Analysis:Digital advice, the introduction of the academic sector’s first defined contribution scheme and greater choice in drawdown solutions are just three of the things set out by industry professionals as priorities for 2016.

The DC sector has seen unprecedented shifts in the past few years, brought on primarily by the introduction of the pension freedoms earlier this year and by auto-enrolment in 2012. It has since been adjusting offerings and tools to meet changing member needs and a larger member base.

Some of the most pressing tasks facing the DC industry were discussed during a panel session last week run by State Street Global Advisors.

Jamie Fiveash, chief operating officer of B&CE, provider of mastertrust The People’s Pension, said one of the big topics on the horizon is how to provide digital advice for members who want a more individually tailored product.

“I’m surprised, looking at the research, that trustees aren’t thinking around advice,” he said.

Robo-advice could be a low-cost solution, he said. “We see no reason why you can’t get advice to your members for less than £100 each.”

Fiveash said the pensions industry was “a bit behind the game” in terms of digital capability compared with other industries.

We see no reason why you can’t get advice to your members for less than £100 each

Jamie Fiveash, The People's Pension

“It’s not an easy thing to do, but it shouldn’t be beyond the means of man these days to get the industry to work and collaborate and provide that information in a digital format.”

His statement was made as Origo, the ecommerce standards and services body for the financial industry, confirmed last week it was developing a pensions dashboard with government agencies and providers, to enable savers to view all their pension assets in one place.

Introducing DC to the academic sector

Mel Duffield, head of product strategy and liaison at the Universities Superannuation Scheme, said its priority would be the design of a default strategy for its new DC top-up section to be launched in 2016.

Having replaced the defined benefit section with a career average revalued earnings section for new employees in 2011, the USS is closing its final salary section to accrual.

The DC element will sit on top of the Care scheme, capping members’ benefits at £55,000 in the DB section.

Because of the DB underpin, members could be less likely to opt for an annuity at retirement, meaning the scheme might become a trailblazer for in-scheme supported drawdown provision. Duffield said USS would be exploring this option.
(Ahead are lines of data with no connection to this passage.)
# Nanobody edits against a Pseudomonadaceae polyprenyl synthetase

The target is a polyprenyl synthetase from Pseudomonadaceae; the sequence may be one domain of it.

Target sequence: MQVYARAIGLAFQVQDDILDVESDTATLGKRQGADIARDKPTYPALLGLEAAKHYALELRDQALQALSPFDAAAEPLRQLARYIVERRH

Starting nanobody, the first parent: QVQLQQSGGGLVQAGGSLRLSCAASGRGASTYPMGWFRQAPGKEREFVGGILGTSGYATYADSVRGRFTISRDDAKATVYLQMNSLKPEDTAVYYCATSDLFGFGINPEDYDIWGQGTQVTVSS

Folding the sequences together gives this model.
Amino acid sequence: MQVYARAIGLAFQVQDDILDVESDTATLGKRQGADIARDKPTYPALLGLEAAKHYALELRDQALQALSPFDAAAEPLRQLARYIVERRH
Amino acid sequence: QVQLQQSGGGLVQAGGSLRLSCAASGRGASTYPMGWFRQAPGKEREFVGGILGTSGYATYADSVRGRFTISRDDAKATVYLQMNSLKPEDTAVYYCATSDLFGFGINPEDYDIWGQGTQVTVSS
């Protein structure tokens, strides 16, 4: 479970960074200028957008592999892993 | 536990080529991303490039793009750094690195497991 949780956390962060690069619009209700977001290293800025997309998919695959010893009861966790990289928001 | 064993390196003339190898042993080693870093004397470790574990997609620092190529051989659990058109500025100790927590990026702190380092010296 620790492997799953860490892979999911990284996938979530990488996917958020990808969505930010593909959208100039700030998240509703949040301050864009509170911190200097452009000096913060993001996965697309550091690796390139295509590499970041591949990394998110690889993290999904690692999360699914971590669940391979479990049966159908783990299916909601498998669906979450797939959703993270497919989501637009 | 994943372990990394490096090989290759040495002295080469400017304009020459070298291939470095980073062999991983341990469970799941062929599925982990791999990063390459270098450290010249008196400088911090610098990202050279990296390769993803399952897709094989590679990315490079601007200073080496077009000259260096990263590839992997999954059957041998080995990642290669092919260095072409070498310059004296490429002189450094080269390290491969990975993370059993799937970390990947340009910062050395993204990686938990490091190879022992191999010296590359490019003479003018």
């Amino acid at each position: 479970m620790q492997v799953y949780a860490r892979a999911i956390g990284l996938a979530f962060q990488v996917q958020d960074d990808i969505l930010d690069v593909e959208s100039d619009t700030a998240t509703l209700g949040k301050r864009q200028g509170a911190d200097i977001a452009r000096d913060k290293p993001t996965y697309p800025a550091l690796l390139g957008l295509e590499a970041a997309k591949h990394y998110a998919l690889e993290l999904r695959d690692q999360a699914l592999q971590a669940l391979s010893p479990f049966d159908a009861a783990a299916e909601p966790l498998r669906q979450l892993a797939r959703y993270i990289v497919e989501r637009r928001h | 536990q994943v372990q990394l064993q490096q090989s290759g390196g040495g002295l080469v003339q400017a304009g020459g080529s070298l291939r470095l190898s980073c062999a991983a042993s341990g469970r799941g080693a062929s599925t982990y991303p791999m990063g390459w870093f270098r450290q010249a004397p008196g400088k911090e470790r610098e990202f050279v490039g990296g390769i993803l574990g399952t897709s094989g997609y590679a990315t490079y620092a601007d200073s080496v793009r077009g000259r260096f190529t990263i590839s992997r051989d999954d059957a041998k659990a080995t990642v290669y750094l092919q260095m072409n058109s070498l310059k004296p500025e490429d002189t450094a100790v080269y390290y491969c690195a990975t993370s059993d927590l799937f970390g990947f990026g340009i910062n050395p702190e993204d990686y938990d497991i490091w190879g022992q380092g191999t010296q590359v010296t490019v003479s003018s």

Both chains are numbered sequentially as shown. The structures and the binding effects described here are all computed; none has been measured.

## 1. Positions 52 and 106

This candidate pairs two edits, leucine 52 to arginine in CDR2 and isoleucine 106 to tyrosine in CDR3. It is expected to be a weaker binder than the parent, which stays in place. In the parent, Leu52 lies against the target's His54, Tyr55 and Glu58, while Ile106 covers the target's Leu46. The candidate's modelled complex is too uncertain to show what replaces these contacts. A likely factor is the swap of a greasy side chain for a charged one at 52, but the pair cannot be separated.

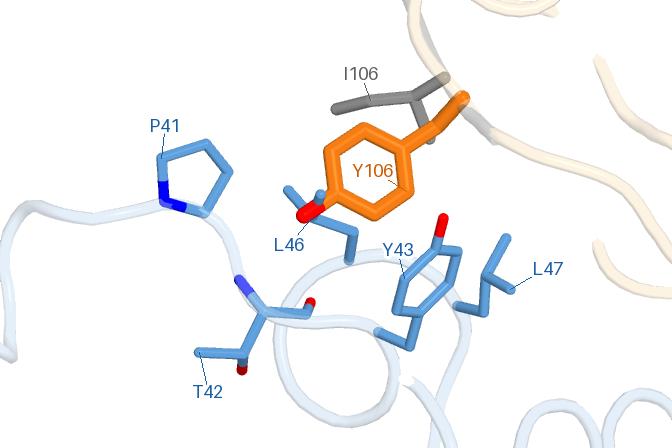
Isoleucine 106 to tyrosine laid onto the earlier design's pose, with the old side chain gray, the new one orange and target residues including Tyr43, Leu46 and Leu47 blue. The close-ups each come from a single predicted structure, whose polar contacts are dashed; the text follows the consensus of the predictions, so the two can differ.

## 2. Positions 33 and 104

She added: “We need to be able to demonstrate to our stakeholders that we have [created] something for the USS that takes into account this DB underpin – the fact that members close to retirement have got a huge DB legacy while members further from retirement will be more reliant on this new DC section.”

However, Duffield admitted there was “quite a lot of anxiety” around DC and “potentially some anxiety about USS’s ability to run a DC section”.

Investment managers not offering drawdown

Partner at consultancy LCP Laura Myers said product development for post-retirement options is a key focus for next year.

She noted there was still a lot of work to be done by the financial services industry to make the new pension freedoms a reality.

Myers attributed the lack of drawdown solutions to the fact investment managers were hesitant to join the market as total DC assets are still relatively small (see graph).

“The majority of assets are in the accumulation [phase], that’s where we’re seeing the innovation. It’s a shame for members, they need a choice of products now,” she said.

“The solutions really haven’t appeared for drawdown... There have been a few products [that have] come forward, but I’m hoping that in 2016 we’ll get a more rounded view of the products that are in development.”

The original version of this article misquoted Duffield as saying there was “especially some anxiety about USS’s ability to run a DC section”, rather than "potentially" some anxiety. The article has since been updated.